One of the Bible stories that I keep coming back to recently is the story of the two men walking to Emmaus (Luke 24:13-35). It almost seems like a throwaway periscope of scripture but it is truly beautiful to me. These two largely anonymous men are walking to Emmaus from Jerusalem. They are followers of Christ – not amongst his chosen twelve, but close enough to the inner circle that they were present when the women returned from the tomb to report that the Master’s body was no longer there. Imagine the dizzying heights of joy and the depths of despair these two men experienced in what we now call Passion Week. The exhilaration of Palm Sunday only to be followed by Christ’s arrest, death, and (at least when we meet them) the strange disappearance of His body.[1] How dejected they must have been at the current state of their religious movement. I have come to see their walking away from Jerusalem as not only a physical and literal walk but a figurative one as well. I can imagine these two men, walking away from the city that is the center of their faith, too hurt by the weekend’s events to want to return. The beauty of the story, of course, is that Jesus joins them in their walk away from the church to encourage them and to explain what is happening and how it all fits together. A story of sadness turns into joy as the men return to Jerusalem to tell the others about their encounter with Christ.[2]

I thought about this story this week as I prepared to write this column for Thanksgiving. A particular quirk of fate has tasked me with a column on Thanksgiving and I usually try to focus on the positive for this holiday.[3] Much like the men on their way to Emmaus, I found little positive to recount, at least when I look at the broad landscape of our church. When I consider the past year, I see sexism wrapped in the clothes of supposed unity. I see unjustified financial mismanagement that I believe ethically violates the trust of the members who contribute, not only out of the goodness of their hearts, but also as an exercise of spiritual discipline. I see racism still baked into the fabric of this denomination and its rooting out becoming an even more difficult task. I see homophobia persist in ways that, theology aside, cause me to question whether the church is fully capable to address any sin, let alone the supposed sin of people’s innate preferences. This year I have seen people take the figurative walk to Emmaus and never return. While I am saddened by that I am also reminded that a church where issues like racism, sexism and homophobia are in the forefront, cannot make any demands on the behavior of others.[4]

Despite the current situation, I find myself filled with thankfulness. First, I am thankful that God is not bound by the institutions that represent Him. He is the ultimate expression of freedom. He is the unmoved mover. We are tied to Him, not Him to us. I am thankful for this because it means that even when the institution cuts you off, they have not cut you off from God. Second, I am thankful because Jesus is more than willing to meet the people walking away and cause their hearts to burn within them as well. The most moving part of the story of the men on the way to Emmaus is that Jesus shows up. He doesn’t even show up in a disruptive way.
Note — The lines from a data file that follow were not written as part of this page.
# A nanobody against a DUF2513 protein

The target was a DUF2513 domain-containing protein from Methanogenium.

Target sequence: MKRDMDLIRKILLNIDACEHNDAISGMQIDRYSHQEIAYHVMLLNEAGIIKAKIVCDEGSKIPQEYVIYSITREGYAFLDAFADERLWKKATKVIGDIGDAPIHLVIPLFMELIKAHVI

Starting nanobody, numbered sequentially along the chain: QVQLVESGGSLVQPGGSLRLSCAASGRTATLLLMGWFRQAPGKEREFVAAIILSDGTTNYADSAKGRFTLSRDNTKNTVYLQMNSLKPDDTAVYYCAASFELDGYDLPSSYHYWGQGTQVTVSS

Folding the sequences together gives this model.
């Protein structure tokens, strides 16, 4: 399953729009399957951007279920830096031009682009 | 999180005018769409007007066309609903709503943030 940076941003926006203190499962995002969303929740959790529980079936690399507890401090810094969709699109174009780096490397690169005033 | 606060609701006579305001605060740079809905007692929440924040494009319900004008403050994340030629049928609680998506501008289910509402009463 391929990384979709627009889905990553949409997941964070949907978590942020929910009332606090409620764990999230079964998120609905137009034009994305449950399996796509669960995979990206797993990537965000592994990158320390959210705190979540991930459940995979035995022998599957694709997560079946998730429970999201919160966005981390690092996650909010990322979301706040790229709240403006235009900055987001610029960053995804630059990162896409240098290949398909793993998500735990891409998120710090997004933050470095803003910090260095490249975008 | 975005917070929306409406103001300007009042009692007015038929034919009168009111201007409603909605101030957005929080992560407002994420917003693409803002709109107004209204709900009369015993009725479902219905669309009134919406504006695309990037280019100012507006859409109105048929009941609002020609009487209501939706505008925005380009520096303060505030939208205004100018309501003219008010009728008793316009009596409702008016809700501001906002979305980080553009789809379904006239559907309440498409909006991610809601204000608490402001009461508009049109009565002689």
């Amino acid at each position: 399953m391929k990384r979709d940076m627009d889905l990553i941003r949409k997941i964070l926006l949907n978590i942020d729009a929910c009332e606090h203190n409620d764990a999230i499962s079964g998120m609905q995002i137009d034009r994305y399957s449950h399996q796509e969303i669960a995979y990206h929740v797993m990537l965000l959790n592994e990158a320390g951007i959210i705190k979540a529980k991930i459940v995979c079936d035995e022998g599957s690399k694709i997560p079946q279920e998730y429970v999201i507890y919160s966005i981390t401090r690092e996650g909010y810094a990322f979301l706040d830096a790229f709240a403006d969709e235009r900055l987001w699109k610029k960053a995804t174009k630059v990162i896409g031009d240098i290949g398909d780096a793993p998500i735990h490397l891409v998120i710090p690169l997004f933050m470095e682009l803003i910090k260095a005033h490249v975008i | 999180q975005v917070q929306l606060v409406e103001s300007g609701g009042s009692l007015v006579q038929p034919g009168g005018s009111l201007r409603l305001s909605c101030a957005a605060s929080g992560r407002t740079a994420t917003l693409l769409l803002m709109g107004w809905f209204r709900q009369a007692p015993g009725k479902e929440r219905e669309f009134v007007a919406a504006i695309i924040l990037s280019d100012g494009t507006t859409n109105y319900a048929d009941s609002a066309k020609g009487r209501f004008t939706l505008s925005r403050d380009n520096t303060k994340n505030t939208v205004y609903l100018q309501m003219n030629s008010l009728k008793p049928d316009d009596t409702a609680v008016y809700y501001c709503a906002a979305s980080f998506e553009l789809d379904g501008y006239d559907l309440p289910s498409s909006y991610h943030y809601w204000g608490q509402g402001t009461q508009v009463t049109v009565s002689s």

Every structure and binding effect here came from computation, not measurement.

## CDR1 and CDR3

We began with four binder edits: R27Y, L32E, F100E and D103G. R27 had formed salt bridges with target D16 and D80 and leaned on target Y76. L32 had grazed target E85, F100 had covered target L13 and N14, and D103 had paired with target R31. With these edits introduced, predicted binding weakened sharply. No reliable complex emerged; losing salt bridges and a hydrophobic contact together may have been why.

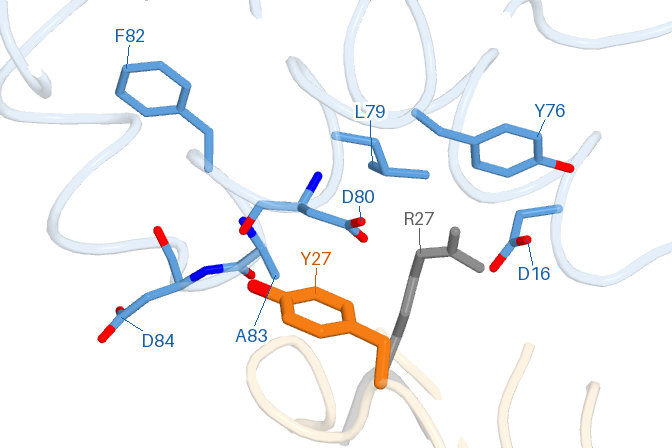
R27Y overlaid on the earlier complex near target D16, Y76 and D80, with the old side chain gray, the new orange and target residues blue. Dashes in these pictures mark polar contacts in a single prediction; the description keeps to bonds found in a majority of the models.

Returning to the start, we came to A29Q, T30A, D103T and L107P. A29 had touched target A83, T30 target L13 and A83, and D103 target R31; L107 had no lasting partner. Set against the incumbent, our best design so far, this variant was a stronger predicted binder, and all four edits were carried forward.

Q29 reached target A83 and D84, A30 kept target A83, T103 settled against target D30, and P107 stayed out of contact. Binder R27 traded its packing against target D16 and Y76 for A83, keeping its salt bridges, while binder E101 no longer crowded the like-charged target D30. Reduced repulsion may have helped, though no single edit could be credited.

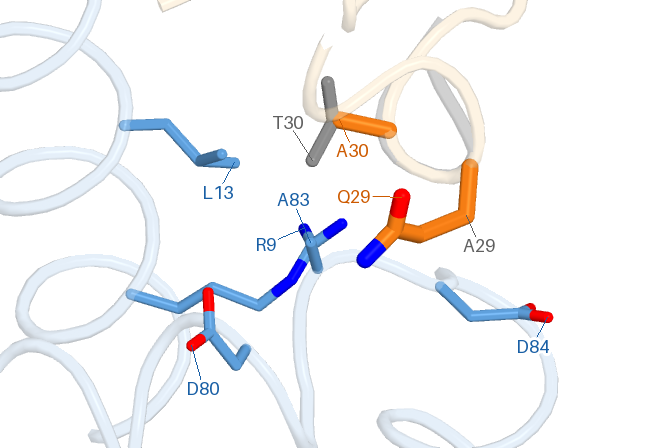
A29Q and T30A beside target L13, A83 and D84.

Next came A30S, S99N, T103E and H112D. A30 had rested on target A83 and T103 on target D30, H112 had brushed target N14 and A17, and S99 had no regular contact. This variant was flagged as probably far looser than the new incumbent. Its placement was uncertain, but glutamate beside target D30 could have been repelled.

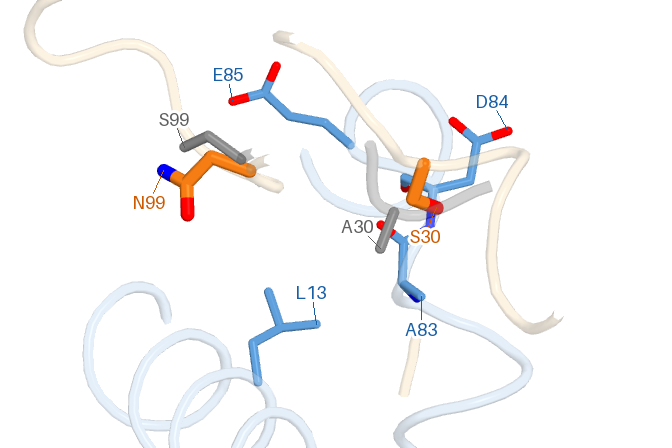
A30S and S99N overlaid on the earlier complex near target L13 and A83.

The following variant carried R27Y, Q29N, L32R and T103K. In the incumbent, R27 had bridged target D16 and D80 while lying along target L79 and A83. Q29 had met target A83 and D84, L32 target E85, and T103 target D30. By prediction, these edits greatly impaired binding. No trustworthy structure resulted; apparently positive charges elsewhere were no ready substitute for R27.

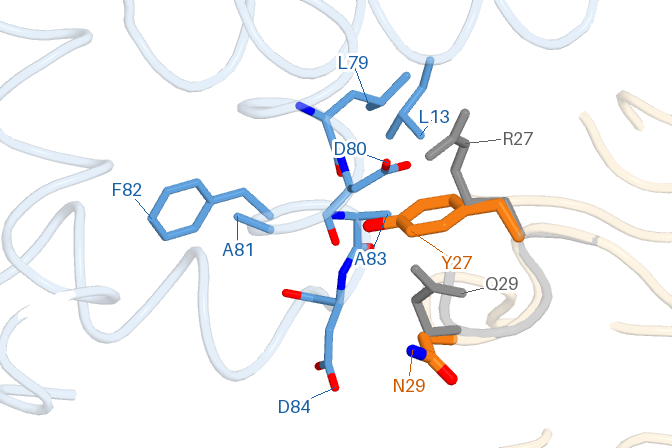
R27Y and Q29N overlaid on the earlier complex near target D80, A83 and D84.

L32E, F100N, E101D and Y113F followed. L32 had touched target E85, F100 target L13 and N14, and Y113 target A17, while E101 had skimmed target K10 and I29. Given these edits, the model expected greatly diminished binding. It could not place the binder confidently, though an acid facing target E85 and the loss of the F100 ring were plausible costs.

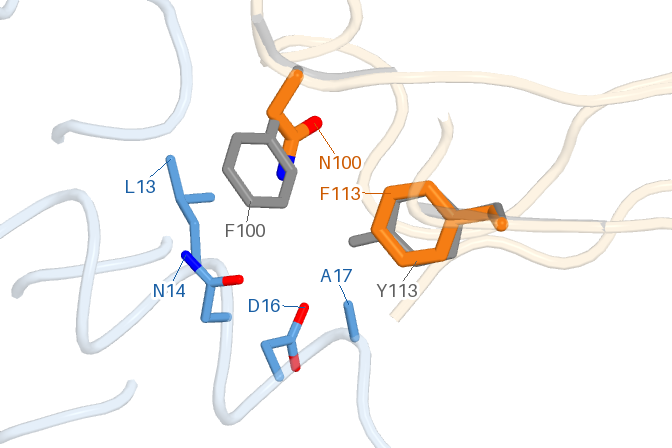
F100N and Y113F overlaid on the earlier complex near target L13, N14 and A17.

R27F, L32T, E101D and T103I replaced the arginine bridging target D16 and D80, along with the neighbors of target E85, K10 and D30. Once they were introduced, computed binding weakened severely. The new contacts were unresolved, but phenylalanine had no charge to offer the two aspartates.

He becomes as they are – travelers on the way of life, even though figuratively they are now all moving in the wrong direction. This gives me confidence that all of us, whether we are in the church or not, can be found and encouraged to see things in a new and better way. Finally, when I look at the broad view of my church, I am encouraged by the Spirit of God that I have seen move amongst the people who believe in him on the ground, regardless of what the institution does. I am blessed by the example of the women who continue to live out their calling despite its lack of recognition. I am excited by those who continue to work to create a better relationship between the church and the LGBTQ community, despite the inherent difficulties of that task. I am encouraged by those in our church who continue to fight for the disadvantaged and downtrodden, wherever they might find them. Their existence is proof to me that the Spirit of God still resides here, ready to be heard and followed, and that is always something to be thankful for.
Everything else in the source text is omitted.